In summary, our study provides a quantitative evaluation of retinal microvascular and iBRB integrity in the double-transgenic APP_SWE/PS1_∆E9 mouse model. We identified early and progressive degeneration of retinal capillaries, PDGFRβ loss, retinal microvascular Aβ accumulation, disrupted tight junctions, induced NF-κB inflammatory response, and retinal microvascular leakage. These results have extended our understanding of microvascular damage in the AD retina and have provided multiple new candidate retinal biomarkers. Our study provides further incentive to examine retinal capillary degeneration via OCTA and BRB leakage by fluorescein fundus imaging.

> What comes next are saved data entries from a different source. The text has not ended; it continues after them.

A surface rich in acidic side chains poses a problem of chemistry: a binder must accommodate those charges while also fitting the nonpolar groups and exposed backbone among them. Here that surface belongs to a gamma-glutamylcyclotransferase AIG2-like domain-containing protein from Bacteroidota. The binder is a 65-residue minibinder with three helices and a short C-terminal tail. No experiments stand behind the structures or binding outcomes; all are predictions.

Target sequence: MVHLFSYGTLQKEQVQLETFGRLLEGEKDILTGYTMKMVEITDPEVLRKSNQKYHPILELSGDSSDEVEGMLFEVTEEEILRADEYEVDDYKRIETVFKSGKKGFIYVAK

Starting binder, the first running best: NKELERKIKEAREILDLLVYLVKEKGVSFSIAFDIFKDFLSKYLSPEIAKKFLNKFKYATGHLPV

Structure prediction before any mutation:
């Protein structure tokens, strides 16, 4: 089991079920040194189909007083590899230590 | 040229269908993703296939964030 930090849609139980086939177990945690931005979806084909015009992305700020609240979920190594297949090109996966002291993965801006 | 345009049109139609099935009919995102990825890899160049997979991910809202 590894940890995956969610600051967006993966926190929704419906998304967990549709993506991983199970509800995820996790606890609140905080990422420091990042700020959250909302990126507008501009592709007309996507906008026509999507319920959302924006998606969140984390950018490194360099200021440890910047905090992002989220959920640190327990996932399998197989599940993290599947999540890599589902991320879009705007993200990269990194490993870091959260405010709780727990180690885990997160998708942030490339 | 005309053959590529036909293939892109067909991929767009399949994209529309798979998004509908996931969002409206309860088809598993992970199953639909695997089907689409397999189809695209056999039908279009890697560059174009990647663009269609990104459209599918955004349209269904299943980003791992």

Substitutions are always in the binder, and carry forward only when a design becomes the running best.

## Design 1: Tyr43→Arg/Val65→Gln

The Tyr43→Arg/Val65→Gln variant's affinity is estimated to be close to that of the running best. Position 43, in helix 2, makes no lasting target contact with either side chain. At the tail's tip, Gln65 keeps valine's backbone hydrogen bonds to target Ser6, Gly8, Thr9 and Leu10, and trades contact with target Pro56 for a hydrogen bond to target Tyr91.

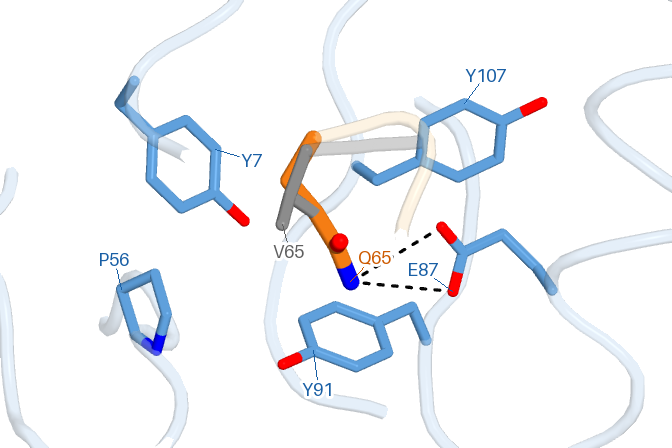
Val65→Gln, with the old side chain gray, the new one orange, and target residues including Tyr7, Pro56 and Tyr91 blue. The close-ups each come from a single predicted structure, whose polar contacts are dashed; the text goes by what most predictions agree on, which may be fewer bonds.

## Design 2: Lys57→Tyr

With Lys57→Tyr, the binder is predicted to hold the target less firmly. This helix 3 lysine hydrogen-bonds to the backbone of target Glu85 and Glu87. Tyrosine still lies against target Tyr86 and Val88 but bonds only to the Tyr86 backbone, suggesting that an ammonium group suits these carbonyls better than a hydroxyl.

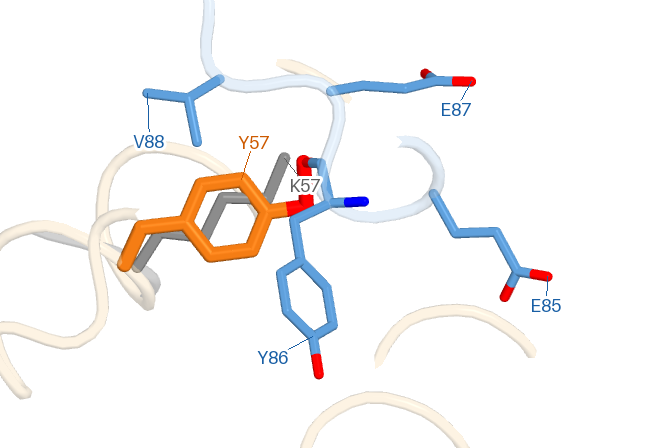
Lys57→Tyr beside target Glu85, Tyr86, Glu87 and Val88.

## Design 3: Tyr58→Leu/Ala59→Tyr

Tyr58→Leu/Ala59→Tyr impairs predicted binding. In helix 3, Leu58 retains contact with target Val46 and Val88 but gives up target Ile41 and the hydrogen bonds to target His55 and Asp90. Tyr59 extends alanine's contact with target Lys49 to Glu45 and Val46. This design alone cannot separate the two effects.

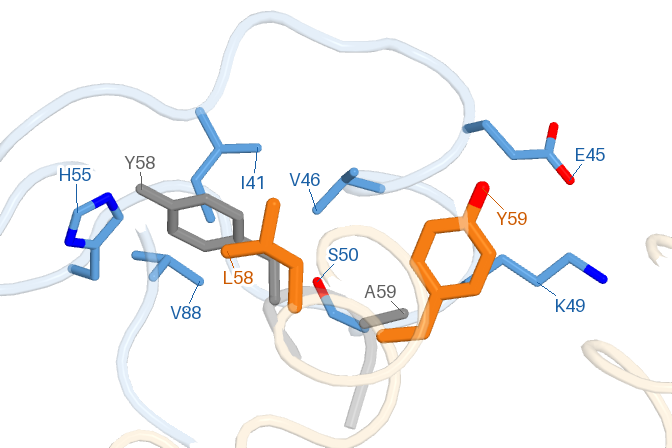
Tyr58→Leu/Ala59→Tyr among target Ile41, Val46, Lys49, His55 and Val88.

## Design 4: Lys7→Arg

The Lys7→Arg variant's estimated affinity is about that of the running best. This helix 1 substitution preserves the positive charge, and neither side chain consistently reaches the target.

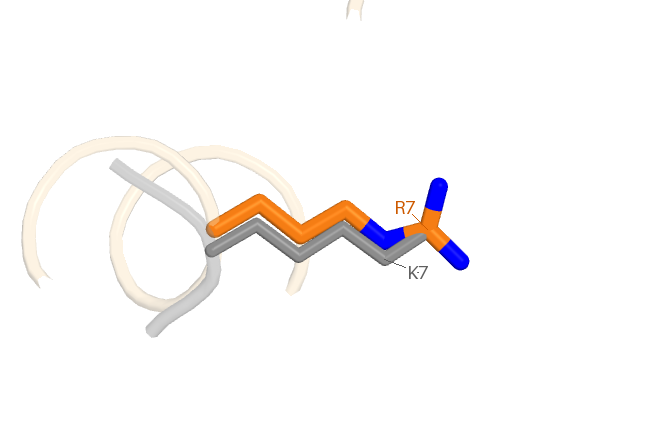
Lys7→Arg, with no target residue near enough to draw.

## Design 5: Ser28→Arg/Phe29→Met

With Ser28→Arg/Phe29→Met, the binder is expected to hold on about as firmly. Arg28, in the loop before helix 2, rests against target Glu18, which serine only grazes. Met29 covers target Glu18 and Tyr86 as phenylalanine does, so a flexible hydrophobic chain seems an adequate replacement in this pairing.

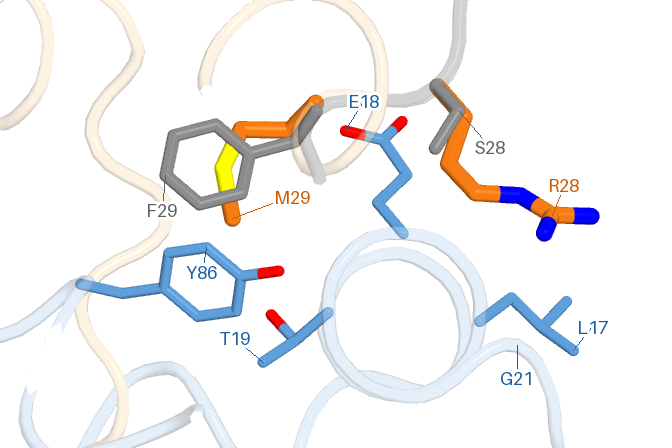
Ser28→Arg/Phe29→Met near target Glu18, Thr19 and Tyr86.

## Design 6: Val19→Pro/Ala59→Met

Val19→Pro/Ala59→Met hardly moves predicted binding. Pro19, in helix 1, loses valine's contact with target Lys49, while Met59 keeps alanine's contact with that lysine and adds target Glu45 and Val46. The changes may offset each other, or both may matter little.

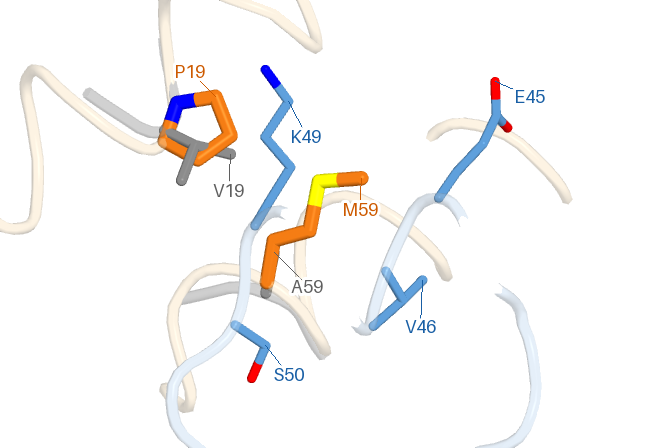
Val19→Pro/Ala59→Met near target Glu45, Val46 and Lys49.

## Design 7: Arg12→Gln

Future developments allowing for retinal PDGFRβ or pericyte imaging by application of techniques such as adaptive optics and high-resolution retinal vascular amyloid imaging should facilitate the detection of more specific vascular damage in AD. Together with the recent developments of OCTA, retinal amyloid imaging, and retinal hyperspectral imaging in AD models, this study introduces novel retinal vascular imaging biomarkers that could be detected via a combined noninvasive retinal imaging approach for AD screening and disease monitoring.